The court also determined the Center showed its NEPA injury is traceable to the agency action and that the injury is redressable, fulfilling the three necessary components to establish standing to bring its NEPA claims.
The Center also challenged the district court’s dismissal of its ESA claim for lack of standing, relying on Randal Stafford’s interest in the Preble’s meadow jumping mouse. The 10th Circuit determined his interest insufficient to establish standing and further denied standing for failure to show the alleged injury is fairly traceable to the challenged agency action. Stafford’s declaration and accompanying testimony showed his alleged injury stems from the construction of any trail, not the trail modifications made in the 2018 EAS. The 10th Circuit affirmed the district court’s dismissal of the ESA claim.
The Center argued that FWS violated NEPA by segmenting the proposed trail modification into the Wind Blown Area, relying on categorical exclusions to avoid conducting an EA and failing to prepare a supplemental EIS based on significant new circumstances.

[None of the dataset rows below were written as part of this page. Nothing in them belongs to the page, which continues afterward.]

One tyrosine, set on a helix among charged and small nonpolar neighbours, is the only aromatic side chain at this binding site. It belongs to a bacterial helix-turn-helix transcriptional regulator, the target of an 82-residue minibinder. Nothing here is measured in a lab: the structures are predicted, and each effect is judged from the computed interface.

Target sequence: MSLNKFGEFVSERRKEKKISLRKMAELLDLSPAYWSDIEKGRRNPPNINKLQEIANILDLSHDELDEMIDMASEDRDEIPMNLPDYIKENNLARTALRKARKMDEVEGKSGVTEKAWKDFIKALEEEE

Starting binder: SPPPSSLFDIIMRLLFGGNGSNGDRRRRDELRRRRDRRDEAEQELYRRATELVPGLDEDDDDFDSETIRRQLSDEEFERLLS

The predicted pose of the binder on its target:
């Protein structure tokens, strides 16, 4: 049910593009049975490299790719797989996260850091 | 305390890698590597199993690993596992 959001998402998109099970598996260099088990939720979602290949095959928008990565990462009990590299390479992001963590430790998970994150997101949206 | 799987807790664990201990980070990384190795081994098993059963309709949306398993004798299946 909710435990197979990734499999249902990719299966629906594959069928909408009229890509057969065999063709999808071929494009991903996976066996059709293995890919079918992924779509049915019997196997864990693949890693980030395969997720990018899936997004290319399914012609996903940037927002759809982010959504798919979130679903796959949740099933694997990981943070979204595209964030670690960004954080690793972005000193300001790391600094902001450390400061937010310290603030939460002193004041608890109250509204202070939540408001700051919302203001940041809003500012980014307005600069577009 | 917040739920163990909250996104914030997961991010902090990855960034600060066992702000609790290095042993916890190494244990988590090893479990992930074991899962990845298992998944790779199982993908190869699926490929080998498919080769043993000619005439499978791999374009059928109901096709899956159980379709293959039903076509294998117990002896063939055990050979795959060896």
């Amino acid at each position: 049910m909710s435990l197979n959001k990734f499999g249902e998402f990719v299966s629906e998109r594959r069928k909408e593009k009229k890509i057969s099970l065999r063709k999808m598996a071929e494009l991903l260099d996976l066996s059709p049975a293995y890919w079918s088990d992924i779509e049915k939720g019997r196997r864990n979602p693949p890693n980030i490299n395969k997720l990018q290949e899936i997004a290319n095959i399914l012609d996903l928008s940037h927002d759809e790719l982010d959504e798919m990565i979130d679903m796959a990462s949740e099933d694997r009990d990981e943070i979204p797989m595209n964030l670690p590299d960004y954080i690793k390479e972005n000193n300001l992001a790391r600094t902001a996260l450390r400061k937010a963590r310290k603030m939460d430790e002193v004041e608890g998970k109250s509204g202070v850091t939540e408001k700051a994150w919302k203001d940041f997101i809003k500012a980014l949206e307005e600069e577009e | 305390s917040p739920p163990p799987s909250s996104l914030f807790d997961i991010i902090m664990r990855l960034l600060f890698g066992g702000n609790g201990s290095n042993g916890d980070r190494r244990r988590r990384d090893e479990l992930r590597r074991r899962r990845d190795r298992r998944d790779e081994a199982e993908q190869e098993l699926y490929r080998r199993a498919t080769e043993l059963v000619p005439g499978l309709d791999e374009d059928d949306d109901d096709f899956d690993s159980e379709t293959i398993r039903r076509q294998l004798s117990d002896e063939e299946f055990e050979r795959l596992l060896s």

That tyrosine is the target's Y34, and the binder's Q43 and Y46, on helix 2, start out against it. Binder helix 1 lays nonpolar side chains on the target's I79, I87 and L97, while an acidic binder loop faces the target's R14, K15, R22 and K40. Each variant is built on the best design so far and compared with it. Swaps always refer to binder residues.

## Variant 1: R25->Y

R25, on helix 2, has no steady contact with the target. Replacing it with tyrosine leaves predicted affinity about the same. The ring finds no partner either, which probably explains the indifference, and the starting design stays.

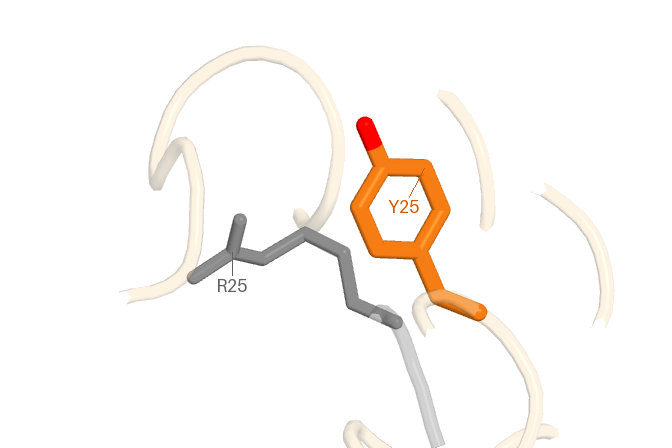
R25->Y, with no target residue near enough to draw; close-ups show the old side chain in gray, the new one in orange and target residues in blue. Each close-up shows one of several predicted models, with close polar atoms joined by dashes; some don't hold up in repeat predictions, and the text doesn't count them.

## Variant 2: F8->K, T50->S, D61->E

The 10th Circuit Court of Appeals said it sets aside agency actions if they are “arbitrary, capricious, an abuse of discretion, or otherwise not in accordance with law” — if the agency “entirely failed to consider an important aspect of the problem, offered an explanation for its decision that runs counter to the evidence before the agency or is so implausible that it could not be ascribed to a difference in view or the product of agency expertise.”
The court ruled that the modifications have independent utility, allowing FWS to segment the potential changes from the original analysis; the Center failed to show FWS’s reliance on the categorical exclusions to make the trail modifications was arbitrary or capricious and FWS did not need to prepare a supplemental EIS.
Regarding all claims, the 10th Circuit Court of Appeals affirmed the district court’s ruling.